My couples therapy method is heavily influenced by Doctor John Gottman. It’s not so much the problem, but how you deal with the problem that’s important. The four horsemen of relationship failure are, Defensiveness, Stonewalling, Criticism, and Contempt. Reducing them in your relationship is absolutely essential in building a foundation of gratitude, love, passion and mutual respect.
Professor John Gottman originally studied at our very own University of Washington. Through a series of experiments at his famous Love Lab, he was able to identify crucial factors in successful relationships. By carefully measuring the appearance of certain behaviors in problem solving situations, Gottman could accurately predict the success or failure of a relationship with 90% accuracy. This groundbreaking figure has led him to be one of the most renown couples therapist and teacher in the world of relationship psychology.

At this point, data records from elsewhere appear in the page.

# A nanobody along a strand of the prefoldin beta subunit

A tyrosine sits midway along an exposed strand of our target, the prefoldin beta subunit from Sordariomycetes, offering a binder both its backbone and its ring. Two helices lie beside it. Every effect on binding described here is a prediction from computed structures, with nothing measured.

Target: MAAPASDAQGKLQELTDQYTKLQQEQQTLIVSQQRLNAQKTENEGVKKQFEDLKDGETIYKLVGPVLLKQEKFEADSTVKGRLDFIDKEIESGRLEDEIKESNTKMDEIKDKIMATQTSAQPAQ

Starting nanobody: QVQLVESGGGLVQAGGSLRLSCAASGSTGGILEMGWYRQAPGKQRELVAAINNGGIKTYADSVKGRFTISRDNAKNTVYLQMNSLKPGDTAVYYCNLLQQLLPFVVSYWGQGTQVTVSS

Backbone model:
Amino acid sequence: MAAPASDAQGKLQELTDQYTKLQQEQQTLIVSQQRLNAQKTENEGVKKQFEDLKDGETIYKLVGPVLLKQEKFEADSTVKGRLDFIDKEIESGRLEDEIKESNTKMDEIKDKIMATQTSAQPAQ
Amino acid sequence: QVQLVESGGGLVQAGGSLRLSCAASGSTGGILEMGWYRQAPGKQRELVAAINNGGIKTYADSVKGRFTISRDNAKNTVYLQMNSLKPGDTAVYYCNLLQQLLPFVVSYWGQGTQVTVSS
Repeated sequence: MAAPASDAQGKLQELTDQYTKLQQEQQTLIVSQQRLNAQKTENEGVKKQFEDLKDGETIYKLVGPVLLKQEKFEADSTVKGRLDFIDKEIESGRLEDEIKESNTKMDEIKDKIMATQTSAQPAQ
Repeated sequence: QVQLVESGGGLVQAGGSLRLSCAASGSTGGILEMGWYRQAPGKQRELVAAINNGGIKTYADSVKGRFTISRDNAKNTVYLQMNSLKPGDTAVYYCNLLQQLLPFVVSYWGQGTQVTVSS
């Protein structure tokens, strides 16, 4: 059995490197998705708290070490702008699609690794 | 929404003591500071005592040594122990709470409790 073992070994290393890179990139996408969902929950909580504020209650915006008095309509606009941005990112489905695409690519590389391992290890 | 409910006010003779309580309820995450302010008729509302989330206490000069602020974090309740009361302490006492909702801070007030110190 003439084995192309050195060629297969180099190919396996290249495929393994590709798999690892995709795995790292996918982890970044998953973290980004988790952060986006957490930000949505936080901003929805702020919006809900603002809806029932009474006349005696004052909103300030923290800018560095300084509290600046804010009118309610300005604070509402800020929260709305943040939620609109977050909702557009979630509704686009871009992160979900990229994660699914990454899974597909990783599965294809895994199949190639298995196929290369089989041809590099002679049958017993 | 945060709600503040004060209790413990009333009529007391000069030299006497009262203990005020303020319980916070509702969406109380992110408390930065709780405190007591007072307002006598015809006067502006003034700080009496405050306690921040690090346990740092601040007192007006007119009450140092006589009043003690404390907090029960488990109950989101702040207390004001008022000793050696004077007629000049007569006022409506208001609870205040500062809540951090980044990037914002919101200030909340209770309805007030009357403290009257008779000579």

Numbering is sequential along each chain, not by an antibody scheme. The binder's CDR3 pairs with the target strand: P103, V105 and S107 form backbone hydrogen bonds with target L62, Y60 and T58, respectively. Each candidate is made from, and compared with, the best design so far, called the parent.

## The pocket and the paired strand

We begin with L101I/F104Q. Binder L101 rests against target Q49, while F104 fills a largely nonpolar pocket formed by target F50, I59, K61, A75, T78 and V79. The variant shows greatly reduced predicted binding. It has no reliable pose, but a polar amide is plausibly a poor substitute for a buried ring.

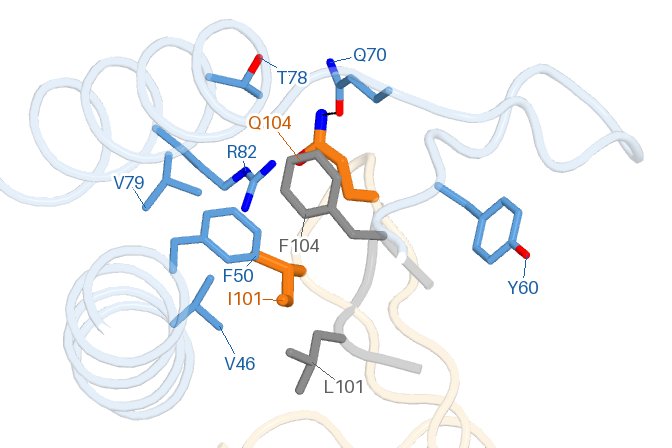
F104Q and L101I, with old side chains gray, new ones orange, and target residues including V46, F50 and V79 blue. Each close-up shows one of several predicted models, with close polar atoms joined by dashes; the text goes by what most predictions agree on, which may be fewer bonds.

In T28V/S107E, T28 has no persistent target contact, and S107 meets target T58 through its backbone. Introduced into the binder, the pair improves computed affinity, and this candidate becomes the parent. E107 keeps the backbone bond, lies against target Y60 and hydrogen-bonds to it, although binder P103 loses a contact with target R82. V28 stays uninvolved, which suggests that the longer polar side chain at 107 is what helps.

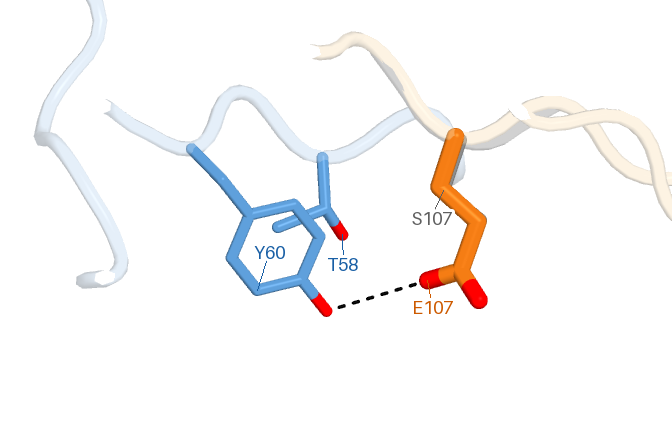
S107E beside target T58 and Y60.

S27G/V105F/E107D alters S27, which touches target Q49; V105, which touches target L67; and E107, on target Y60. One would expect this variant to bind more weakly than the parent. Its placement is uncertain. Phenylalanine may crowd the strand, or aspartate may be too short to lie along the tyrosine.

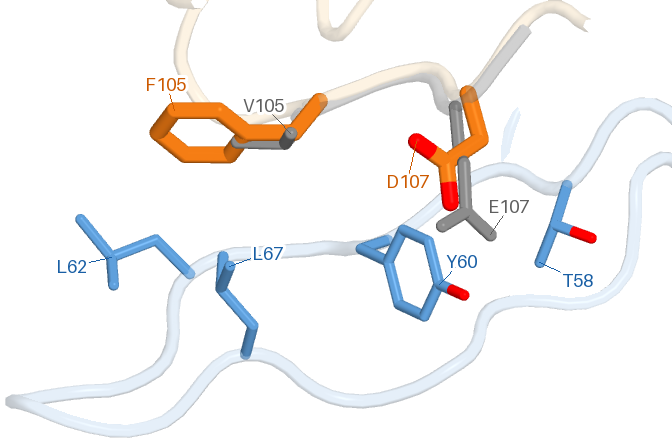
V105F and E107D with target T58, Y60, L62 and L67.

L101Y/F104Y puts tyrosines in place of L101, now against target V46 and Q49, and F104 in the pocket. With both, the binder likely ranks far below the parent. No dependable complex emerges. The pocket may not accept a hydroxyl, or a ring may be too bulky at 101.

Emotionally-Focused Therapy & Attachment Theory
I borrow from the ideas and therapeutic theory of Dr. Sue Johnson. She is a incredible attachment-based therapist and her Emotionally-Focused Therapy (EFT) helps individuals disarm their secondary emotions, like anger, and access softer emotions like sadness and hurt so that conversations can shift from defensive to connective. EFT artfully maps toxic communication cycles in a way that allows couples to gain a deeper understanding of what’s happening under the surface. I highly recommend picking up her book Love Sense or Hold Me Tight.